Kiernan is among the very large group of economists who have got it very wrong ever since the covid boom went bust.
The Reserve Bank has finally done the right thing. When your focus is only on inflation and none of your attention is on the current destruction of companies and productive capacity in the economy then destruction of the economy is what results. Action is needed to stop NZ from going down the gurgler and this is hopefully a prelude to some fiscal action on the part of central govt.
Australia's house prices are getting less affordable but they have full employment, a growing economy and are an attractive destination for an increasing number of New Zealanders who can't find work in their own country or who can't run their companies profitably due to lack of aggregate demand in NZ.
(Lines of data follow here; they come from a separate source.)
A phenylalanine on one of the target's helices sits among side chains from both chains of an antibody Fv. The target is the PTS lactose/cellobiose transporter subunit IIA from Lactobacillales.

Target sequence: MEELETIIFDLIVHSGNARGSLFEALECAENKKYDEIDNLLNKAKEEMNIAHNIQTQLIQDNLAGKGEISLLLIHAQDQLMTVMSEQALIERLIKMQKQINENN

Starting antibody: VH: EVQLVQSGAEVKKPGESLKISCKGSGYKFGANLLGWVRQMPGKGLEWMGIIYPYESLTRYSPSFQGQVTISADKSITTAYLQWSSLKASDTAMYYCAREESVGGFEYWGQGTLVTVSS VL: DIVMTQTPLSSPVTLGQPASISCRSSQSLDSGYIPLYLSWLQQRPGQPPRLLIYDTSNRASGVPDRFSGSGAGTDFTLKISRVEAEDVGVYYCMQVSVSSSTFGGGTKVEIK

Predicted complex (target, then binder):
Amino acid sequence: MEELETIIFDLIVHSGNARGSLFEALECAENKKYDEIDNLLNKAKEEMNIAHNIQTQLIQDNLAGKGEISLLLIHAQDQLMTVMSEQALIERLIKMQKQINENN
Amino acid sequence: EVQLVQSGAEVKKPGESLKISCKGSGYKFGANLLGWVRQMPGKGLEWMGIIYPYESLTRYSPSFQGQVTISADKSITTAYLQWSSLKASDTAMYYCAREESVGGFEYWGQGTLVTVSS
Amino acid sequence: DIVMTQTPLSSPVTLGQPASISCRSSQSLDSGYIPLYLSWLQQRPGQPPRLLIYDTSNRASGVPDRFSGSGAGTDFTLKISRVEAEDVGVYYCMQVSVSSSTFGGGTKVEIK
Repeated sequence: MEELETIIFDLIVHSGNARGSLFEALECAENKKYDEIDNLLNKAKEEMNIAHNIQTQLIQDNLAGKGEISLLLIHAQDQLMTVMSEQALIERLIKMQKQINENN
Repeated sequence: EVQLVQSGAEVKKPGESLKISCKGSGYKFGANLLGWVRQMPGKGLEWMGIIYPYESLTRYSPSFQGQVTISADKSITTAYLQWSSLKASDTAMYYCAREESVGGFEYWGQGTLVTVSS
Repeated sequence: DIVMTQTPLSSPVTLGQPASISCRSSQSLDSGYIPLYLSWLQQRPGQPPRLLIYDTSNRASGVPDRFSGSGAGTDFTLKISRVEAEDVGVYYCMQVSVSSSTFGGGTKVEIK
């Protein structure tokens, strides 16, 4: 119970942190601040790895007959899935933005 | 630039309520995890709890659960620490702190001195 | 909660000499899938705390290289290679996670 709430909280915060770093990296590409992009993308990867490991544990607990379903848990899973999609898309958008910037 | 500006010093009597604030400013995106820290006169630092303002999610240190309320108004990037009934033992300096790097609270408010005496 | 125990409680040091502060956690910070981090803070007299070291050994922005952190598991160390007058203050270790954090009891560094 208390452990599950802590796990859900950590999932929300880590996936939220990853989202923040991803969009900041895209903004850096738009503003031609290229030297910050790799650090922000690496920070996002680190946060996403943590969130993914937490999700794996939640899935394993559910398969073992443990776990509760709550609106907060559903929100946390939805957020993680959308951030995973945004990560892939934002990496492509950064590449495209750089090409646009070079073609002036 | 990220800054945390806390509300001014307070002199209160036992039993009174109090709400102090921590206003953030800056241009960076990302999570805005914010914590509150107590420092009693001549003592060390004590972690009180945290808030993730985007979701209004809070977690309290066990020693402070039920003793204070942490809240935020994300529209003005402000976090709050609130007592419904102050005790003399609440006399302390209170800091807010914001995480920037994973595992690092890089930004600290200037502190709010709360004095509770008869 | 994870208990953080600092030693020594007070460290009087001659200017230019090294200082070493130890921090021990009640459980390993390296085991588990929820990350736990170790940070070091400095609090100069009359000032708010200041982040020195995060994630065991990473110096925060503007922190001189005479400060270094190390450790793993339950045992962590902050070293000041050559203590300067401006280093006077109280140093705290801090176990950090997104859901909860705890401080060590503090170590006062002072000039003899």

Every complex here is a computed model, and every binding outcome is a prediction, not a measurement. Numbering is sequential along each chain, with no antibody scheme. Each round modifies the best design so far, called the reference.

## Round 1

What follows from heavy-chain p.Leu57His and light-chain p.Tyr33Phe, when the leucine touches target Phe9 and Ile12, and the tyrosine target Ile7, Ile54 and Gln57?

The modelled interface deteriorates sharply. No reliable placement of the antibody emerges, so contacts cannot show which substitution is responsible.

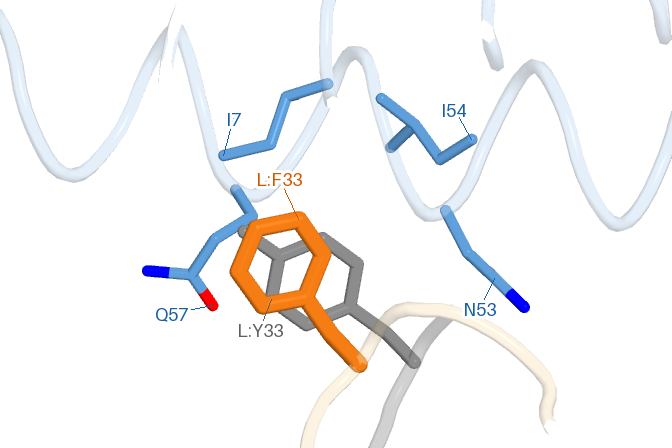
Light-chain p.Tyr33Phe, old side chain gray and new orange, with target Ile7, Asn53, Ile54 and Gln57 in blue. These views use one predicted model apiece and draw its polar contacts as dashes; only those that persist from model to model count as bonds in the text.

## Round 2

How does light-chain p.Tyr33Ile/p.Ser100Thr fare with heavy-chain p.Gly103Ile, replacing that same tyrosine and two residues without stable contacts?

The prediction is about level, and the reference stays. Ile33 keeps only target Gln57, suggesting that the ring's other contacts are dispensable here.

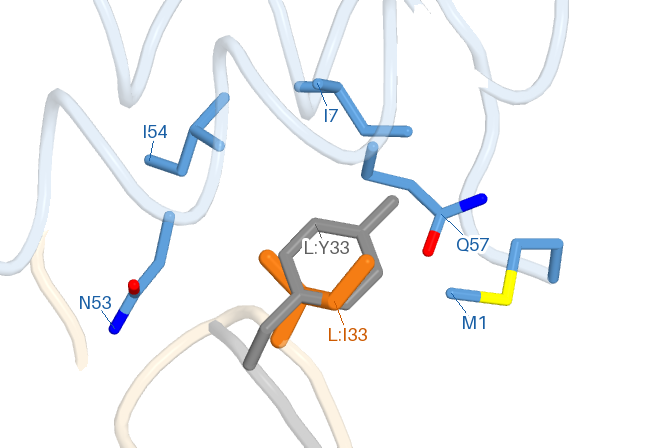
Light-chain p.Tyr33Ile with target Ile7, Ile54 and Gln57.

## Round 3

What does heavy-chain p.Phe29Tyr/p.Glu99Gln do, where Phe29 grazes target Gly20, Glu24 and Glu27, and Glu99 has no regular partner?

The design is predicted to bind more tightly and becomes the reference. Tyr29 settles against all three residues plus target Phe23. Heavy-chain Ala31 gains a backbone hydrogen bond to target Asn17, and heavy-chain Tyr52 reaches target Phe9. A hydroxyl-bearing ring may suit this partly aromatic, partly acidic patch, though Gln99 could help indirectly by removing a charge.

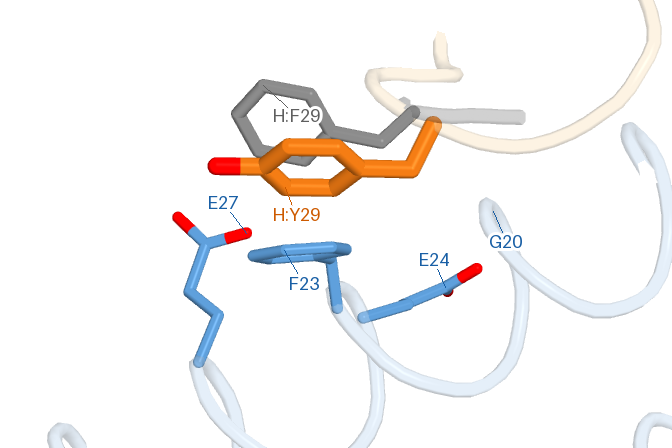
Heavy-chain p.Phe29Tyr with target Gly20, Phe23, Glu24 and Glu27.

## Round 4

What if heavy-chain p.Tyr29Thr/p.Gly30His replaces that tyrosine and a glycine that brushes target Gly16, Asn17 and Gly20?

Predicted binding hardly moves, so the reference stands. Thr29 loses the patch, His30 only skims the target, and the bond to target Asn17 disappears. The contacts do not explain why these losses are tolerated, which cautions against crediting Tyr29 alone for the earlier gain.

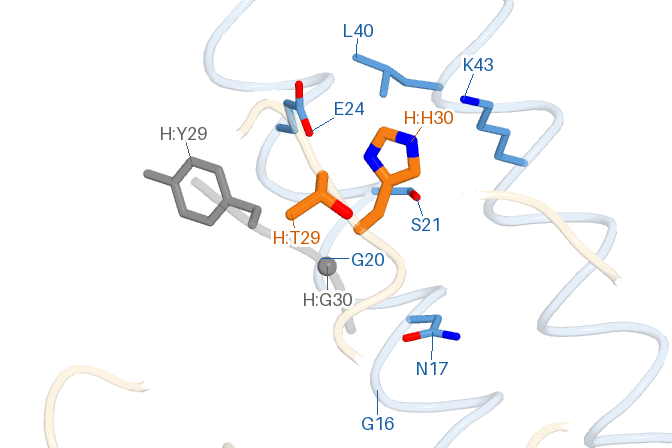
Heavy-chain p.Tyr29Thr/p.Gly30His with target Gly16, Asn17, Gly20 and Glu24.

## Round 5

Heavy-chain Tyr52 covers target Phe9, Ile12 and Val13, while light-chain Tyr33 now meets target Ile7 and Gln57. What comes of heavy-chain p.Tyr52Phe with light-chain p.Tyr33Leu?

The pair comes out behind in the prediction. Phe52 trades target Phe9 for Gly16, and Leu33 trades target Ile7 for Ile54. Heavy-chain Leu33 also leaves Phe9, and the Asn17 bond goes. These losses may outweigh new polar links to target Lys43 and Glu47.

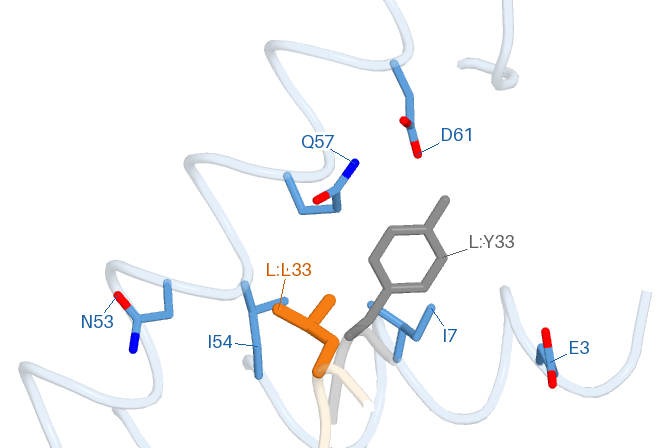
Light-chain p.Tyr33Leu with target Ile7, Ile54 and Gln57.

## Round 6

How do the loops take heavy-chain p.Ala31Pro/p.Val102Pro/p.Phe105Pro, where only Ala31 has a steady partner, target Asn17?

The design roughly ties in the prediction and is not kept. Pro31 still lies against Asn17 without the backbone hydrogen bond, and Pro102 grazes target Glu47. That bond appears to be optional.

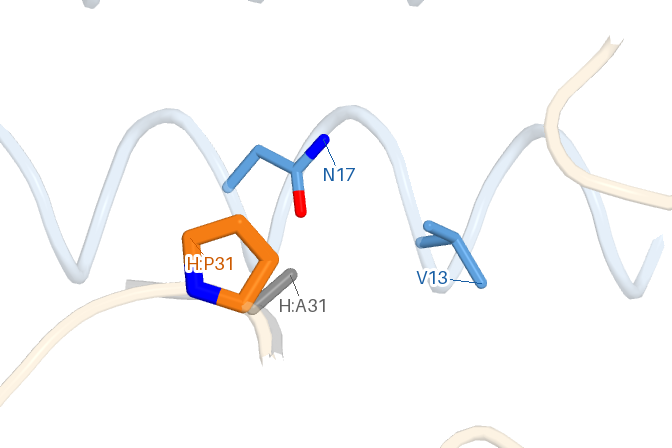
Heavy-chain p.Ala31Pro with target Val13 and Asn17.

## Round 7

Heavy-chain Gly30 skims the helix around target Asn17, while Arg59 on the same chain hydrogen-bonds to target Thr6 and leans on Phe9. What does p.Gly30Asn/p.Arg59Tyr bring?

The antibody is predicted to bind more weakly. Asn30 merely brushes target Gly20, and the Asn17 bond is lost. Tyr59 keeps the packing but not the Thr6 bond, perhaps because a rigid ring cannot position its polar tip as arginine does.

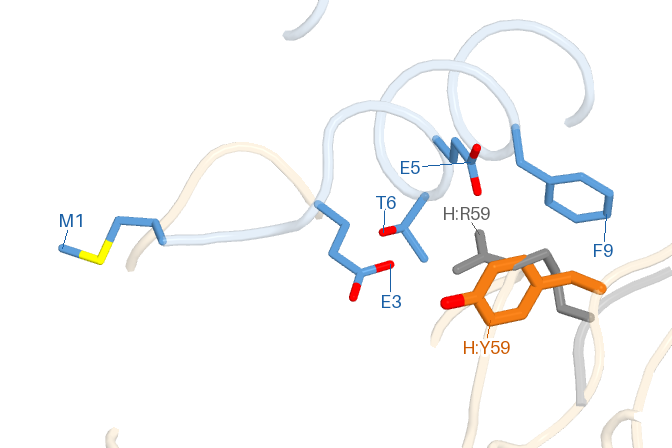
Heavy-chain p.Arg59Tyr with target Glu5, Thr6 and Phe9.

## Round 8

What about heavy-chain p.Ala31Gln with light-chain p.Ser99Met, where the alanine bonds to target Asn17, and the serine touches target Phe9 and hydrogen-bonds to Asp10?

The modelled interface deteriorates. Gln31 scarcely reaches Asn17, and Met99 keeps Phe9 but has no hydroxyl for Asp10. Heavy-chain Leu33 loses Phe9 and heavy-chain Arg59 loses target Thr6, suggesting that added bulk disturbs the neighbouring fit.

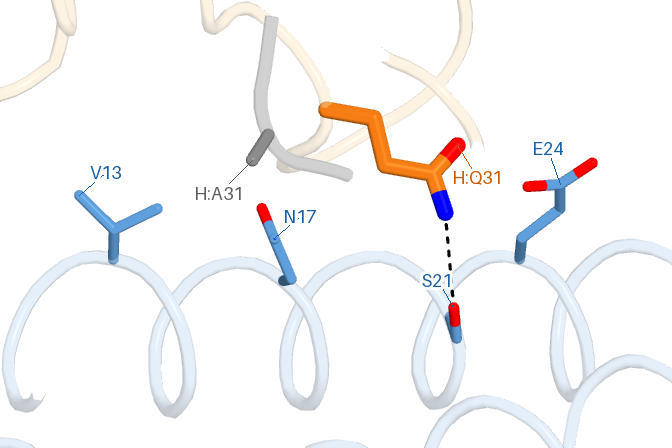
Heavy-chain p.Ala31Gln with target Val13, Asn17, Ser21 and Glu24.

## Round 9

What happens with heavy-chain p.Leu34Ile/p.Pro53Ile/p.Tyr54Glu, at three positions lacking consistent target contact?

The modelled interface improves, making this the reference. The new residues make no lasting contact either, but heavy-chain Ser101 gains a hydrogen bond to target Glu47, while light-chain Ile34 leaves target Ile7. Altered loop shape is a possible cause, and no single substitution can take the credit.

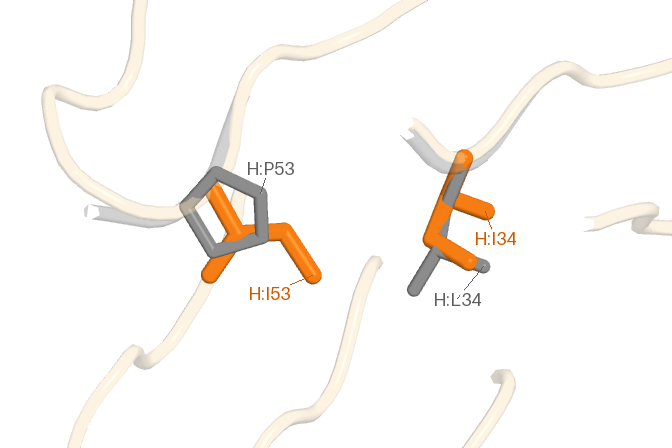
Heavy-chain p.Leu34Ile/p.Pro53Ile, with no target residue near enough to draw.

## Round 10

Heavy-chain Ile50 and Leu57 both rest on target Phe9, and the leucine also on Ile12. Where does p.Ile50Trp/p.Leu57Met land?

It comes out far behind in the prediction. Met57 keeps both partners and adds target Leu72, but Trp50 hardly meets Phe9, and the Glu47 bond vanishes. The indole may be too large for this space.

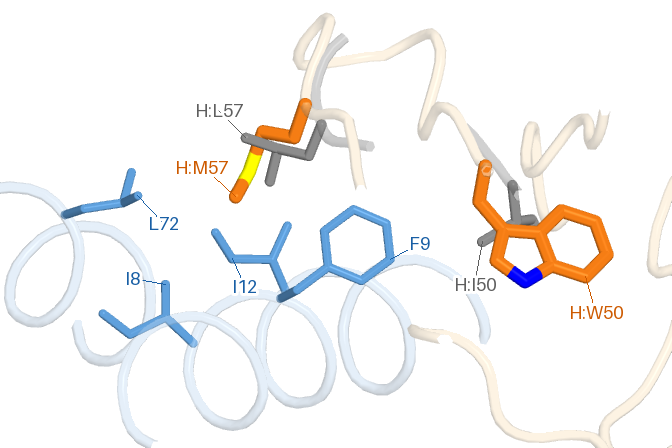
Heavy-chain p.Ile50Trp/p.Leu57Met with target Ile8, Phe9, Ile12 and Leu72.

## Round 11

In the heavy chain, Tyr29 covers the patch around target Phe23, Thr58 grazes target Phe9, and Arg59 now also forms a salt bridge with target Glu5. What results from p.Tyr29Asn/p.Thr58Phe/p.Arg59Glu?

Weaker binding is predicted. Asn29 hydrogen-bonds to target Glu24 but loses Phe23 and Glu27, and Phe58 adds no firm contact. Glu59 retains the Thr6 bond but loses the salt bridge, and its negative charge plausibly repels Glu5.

Meanwhile I listen to business people here saying 'this is the worst time I have been in since I started in business 40 years ago. It's never been this bad' And it's telling me that between them the govt and the RBNZ have really gone way too far. They are just starting to realise that it's a major screwup.
Houses are very affordable in places where there is no work and there is depopulation. Houses are unaffordable in major cities where all the jobseekers are trekking to. New Zealand needs to ensure that it maintains growth enough to avoid the depopulation curse.
Looking at TAs bar chart, the drop in confidence happened at the same time as the drop in the property market. Recovery in employment isn't enough. NZers need the 30% capital gains they think they're entitled to, to get the warm fuzzies back.